Si rende conto che ”ognuno di loro è una storia” e, sedendosi accanto ad Ishrael è colpito dal suo rapporto con il nonno che gli aveva trasmesso riti e credenze della sua gente, un rapporto viscerale con la terra, imbevuto di tradizione. Sandro era consapevole che ”ora stava davvero ascoltando”, cominciava a sentirsi uno di loro e accetta la “sfida” che Ishrael gli propone: essere veramente uno di loro, anche nell’aspetto e negli abiti. Camminando per le strade, comprende realmente il disagio e la sofferenza di queste persone e la loro
rassegnazione a una perfetta invisibilità che diventa terribile, quando, mentre pulisce i vetri a un semaforo, si accorge che al posto di guida vi è suo padre che non lo riconosce: una sensazione terribile che gli fa da specchio e gli fa capire quanto sia cambiato e quanto i fantasmi delle sue idee siano state prive di fondamento e retaggio di un’educazione rigida e insensibile al dolore altrui.

Sandro si rende conto di provare una profonda invidia per Ishrael, per le sue convinzioni e la sua determinazione, per il fatto che egli aveva un ideale a differenza di lui e dei suoi coetanei e rimane molto turbato quando sente le urla di disprezzo nei confronti di un giocatore di colore nel corso di una partita di calcio e le condizioni pessime, in cui essi sono costretti a lavorare, in un clima di violenza che un nulla bastava ad accendere, mentre alcuni vendevano il loro onore e la loro libertà al miglior offerente. Quante cose aveva imparato in così poco tempo, venendo a contatto con una realtà che si era sempre rifiutato di voler vedere: aveva compreso che “i clandestini sono i nuovi schiavi” che non possono neanche essere curati in ospedale.
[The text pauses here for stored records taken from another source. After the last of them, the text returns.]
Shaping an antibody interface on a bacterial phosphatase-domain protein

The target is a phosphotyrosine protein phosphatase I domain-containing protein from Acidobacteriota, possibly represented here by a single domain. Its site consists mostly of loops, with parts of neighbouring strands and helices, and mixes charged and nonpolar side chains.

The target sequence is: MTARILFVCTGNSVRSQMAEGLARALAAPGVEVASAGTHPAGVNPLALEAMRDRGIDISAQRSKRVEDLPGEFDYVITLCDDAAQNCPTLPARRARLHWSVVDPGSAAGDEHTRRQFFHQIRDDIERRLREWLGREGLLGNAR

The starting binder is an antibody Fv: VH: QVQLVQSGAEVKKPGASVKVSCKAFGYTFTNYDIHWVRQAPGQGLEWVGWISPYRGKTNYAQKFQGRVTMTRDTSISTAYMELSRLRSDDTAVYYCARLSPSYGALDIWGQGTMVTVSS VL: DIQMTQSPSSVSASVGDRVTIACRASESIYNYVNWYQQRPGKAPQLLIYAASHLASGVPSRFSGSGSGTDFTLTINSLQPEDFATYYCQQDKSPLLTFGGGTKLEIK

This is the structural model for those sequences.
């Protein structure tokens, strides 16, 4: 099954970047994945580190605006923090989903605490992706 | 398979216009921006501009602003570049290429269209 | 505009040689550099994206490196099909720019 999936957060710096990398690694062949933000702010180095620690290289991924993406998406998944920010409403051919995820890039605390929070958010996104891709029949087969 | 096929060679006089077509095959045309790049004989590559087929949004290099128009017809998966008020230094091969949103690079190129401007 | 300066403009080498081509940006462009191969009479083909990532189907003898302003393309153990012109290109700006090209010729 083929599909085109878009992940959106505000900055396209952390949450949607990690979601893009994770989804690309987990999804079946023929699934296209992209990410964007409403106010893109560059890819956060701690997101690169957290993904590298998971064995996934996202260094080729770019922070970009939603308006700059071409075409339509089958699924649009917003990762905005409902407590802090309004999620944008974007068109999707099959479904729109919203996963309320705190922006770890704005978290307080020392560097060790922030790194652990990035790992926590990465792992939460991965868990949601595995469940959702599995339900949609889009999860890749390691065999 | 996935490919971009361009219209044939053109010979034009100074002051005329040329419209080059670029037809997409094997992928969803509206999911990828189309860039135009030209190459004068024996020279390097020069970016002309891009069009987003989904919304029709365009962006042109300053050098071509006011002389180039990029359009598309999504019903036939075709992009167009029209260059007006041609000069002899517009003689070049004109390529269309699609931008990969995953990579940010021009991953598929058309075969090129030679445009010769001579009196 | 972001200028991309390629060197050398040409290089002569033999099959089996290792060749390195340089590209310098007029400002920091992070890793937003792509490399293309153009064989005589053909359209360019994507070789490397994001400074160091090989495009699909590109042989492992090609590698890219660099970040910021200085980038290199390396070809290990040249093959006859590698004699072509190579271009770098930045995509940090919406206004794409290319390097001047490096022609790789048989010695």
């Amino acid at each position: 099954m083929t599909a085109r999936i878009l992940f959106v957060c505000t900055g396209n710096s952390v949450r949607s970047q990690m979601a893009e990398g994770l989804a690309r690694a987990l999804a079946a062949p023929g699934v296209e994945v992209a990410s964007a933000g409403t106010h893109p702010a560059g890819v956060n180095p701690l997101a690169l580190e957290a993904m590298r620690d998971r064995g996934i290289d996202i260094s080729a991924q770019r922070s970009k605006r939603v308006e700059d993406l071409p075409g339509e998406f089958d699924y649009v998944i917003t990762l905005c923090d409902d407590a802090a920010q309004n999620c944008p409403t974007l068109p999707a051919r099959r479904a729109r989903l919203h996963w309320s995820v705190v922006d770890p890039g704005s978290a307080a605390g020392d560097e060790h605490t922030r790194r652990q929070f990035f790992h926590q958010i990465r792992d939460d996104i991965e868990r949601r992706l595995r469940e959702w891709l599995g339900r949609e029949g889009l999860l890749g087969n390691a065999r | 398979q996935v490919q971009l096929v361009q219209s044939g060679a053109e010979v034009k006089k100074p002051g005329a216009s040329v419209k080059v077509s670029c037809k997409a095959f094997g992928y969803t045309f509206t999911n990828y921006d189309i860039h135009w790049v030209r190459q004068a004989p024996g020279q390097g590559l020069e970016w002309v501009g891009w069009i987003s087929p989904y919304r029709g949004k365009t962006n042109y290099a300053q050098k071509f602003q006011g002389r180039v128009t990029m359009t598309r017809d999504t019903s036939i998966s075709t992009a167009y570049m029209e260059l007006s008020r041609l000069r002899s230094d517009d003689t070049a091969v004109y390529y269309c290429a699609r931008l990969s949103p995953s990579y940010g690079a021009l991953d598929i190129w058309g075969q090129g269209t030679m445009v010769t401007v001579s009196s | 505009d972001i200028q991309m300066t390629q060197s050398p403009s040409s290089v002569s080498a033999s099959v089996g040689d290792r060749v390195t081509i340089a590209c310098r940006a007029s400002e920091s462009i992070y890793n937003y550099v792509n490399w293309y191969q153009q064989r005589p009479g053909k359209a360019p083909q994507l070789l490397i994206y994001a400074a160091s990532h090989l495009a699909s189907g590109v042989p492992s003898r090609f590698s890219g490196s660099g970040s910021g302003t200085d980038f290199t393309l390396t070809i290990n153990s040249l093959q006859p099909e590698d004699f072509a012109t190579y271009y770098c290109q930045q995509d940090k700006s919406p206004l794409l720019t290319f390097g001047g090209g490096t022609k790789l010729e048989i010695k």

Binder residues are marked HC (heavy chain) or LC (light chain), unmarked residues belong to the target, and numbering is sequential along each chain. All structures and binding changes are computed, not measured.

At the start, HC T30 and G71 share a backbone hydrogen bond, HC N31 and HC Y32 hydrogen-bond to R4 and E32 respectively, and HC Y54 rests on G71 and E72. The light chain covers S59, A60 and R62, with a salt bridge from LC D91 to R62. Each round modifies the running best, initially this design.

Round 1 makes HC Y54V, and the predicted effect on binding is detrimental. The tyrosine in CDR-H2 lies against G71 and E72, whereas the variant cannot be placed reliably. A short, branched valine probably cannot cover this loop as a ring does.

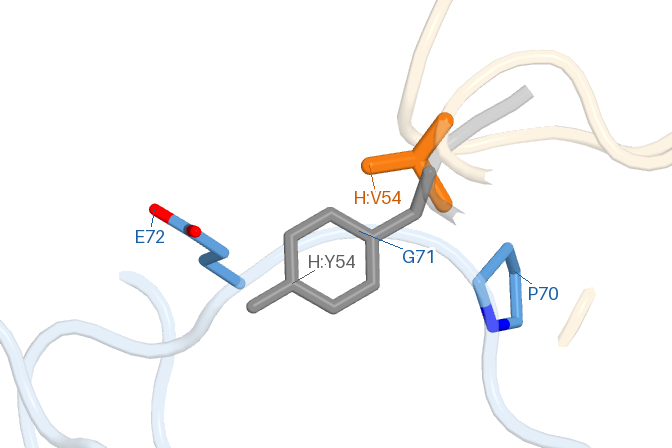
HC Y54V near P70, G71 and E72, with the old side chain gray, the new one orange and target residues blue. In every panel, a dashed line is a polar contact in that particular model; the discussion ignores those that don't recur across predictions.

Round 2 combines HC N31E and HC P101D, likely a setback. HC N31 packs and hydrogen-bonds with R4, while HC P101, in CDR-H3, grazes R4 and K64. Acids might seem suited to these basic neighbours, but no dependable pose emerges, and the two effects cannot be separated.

Decide di donare il suo sangue ad uno sconosciuto di colore e quel gesto lo mette improvvisamente di fronte ad una scelta drastica: si ribella al padre e comprende che “non doveva mai permettere a nessuno di dirti chi essere”.

L’incendio al capannone e il sacrificio di Ishrael per salvare una bambina gettano Sandro in una profonda disperazione e dolore per la morte di un amico, fa arrestare i responsabili e realizza il sogno di Ishrael: si unisce a Medici senza frontiere e va in Sierra Leone, la
“montagna leone” com’era chiamata e rivede in un bambino a cui è stato dato il nome del suo amico una mano da stringere col cuore.